§ WHAT TO WORK ON
In the entries that follow, find the line containing "Prediction: This mutant" and the line containing "## Mutant 5: Q24->S", then retype exactly the lines from the first through the second, pictures excluded.
-- Opening Marker --
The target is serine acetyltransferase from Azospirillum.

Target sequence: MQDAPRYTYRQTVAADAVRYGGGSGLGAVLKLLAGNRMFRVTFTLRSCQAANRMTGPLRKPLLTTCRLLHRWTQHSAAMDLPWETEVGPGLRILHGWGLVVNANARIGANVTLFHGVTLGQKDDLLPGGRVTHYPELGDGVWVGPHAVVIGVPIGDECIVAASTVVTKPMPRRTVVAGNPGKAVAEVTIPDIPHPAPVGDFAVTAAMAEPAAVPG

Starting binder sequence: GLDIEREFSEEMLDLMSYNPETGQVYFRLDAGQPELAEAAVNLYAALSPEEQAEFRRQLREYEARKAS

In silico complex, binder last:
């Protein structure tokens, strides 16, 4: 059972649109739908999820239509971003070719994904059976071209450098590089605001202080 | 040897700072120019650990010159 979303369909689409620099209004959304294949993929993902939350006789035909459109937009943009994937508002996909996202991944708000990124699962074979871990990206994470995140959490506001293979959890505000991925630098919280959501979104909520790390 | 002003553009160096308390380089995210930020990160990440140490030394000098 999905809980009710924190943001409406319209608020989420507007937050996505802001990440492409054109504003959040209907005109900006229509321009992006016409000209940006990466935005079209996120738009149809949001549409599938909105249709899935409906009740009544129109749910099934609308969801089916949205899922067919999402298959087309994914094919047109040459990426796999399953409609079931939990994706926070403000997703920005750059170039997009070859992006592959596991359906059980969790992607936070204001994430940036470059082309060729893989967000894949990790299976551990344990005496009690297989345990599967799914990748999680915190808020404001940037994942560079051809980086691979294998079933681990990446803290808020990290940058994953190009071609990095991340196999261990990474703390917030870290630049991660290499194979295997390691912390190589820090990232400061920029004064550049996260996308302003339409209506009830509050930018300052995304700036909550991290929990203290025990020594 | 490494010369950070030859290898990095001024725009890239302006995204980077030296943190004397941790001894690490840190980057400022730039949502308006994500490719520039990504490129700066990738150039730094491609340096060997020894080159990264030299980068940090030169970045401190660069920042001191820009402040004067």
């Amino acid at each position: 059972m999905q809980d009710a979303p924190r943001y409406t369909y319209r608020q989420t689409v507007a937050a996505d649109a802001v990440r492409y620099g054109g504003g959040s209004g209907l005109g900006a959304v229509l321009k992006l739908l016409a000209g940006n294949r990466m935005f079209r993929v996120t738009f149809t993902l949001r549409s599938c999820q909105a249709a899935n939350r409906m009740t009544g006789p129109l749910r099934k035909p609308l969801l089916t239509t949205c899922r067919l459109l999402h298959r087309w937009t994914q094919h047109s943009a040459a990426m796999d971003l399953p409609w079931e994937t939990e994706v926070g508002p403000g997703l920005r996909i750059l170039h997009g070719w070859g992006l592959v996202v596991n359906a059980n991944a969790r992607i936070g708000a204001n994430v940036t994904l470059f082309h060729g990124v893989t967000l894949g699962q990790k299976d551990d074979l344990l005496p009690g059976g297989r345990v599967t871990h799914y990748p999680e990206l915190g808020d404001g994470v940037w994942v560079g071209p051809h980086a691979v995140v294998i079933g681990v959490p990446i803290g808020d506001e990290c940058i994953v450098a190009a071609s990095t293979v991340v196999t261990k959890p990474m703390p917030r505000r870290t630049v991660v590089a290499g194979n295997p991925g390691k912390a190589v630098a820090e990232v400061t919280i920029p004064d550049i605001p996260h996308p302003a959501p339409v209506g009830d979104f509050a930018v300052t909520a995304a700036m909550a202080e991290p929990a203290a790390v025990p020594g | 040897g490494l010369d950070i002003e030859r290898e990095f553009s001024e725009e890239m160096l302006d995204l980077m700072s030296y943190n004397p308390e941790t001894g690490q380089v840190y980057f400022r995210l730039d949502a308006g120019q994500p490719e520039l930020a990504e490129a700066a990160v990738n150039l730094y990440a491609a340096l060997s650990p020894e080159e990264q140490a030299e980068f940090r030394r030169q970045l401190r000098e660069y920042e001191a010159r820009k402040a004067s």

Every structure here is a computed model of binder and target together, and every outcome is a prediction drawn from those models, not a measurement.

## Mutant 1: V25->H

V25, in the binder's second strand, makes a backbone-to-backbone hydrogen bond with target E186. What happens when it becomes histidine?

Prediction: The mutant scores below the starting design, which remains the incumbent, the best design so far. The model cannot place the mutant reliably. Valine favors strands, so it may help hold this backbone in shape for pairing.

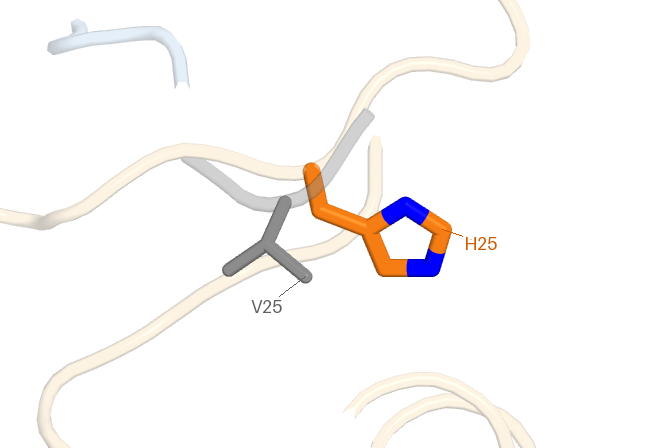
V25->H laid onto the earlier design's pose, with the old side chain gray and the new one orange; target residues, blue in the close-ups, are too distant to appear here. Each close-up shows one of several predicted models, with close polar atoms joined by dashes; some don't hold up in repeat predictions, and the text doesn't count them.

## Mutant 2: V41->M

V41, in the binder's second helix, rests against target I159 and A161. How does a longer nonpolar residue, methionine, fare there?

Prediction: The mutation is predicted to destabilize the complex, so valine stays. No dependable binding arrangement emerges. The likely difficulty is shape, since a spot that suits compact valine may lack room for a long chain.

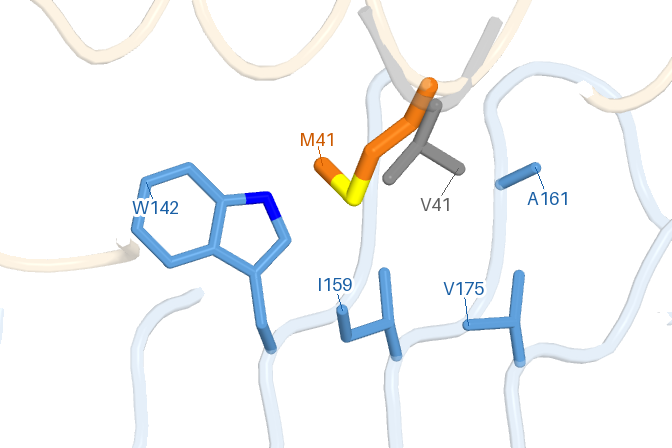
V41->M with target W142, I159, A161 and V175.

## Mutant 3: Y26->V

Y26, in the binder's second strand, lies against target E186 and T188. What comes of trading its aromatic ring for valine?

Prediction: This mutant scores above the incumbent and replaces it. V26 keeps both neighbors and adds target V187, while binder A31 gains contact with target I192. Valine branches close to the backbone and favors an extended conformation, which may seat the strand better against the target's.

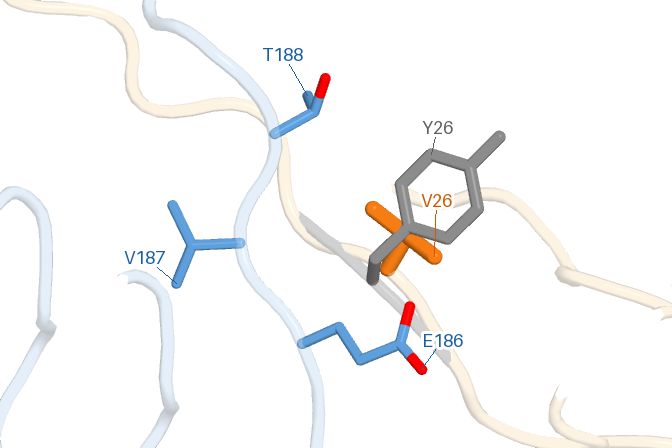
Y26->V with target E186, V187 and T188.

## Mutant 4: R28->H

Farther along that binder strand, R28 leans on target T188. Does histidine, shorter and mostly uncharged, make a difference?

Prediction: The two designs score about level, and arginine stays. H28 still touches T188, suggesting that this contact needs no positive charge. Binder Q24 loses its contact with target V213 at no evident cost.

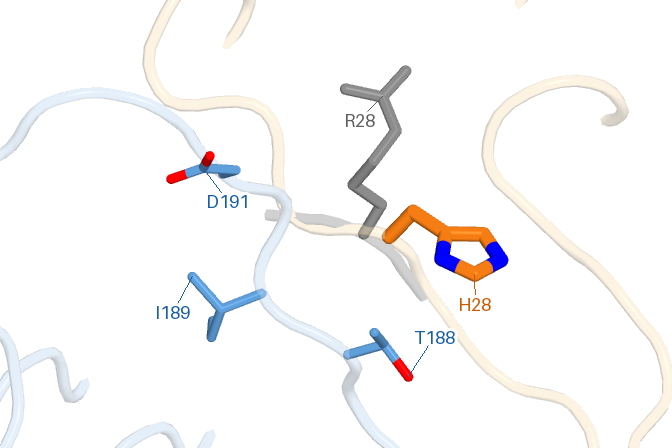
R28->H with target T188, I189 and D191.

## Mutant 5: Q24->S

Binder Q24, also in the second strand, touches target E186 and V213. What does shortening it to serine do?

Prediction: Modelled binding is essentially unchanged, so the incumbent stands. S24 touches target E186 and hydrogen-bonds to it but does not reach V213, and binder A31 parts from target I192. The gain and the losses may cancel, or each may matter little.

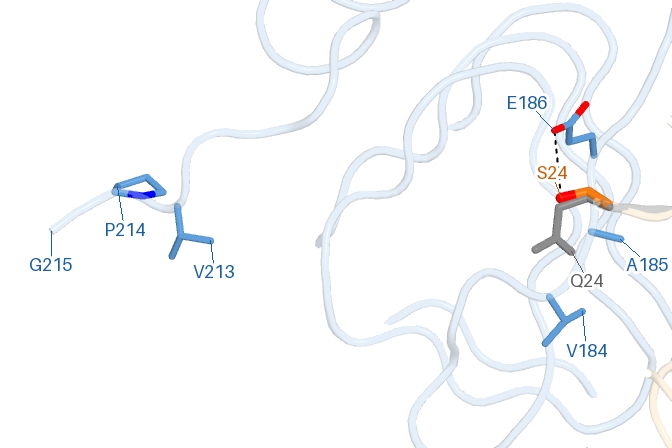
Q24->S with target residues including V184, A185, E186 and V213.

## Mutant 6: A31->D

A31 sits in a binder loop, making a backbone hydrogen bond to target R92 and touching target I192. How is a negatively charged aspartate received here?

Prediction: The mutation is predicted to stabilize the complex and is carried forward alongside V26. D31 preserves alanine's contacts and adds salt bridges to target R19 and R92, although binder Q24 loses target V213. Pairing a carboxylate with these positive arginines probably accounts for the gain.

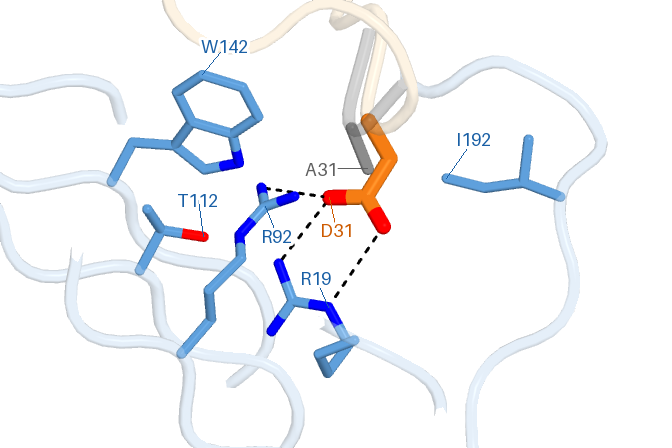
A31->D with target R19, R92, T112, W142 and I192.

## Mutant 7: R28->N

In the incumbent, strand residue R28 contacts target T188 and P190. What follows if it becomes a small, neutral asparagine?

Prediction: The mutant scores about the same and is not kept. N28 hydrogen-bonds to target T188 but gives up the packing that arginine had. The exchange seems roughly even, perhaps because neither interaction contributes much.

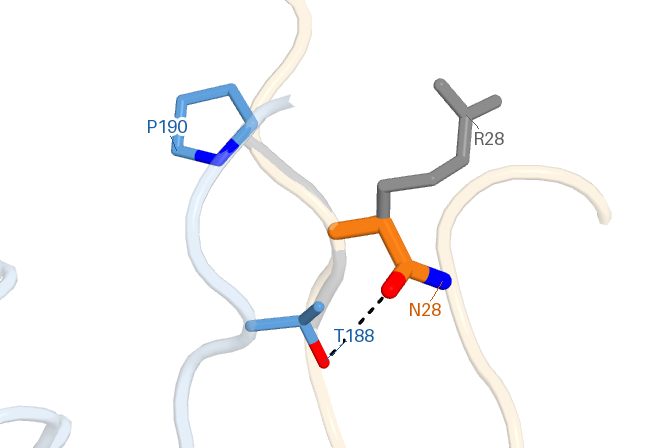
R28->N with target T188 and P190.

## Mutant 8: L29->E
-- Closing Marker --
§ RESPONSE AREA
Prediction: This mutant scores above the incumbent and replaces it. V26 keeps both neighbors and adds target V187, while binder A31 gains contact with target I192. Valine branches close to the backbone and favors an extended conformation, which may seat the strand better against the target's.

Y26->V with target E186, V187 and T188.

## Mutant 4: R28->H

Farther along that binder strand, R28 leans on target T188. Does histidine, shorter and mostly uncharged, make a difference?

Prediction: The two designs score about level, and arginine stays. H28 still touches T188, suggesting that this contact needs no positive charge. Binder Q24 loses its contact with target V213 at no evident cost.

R28->H with target T188, I189 and D191.

## Mutant 5: Q24->S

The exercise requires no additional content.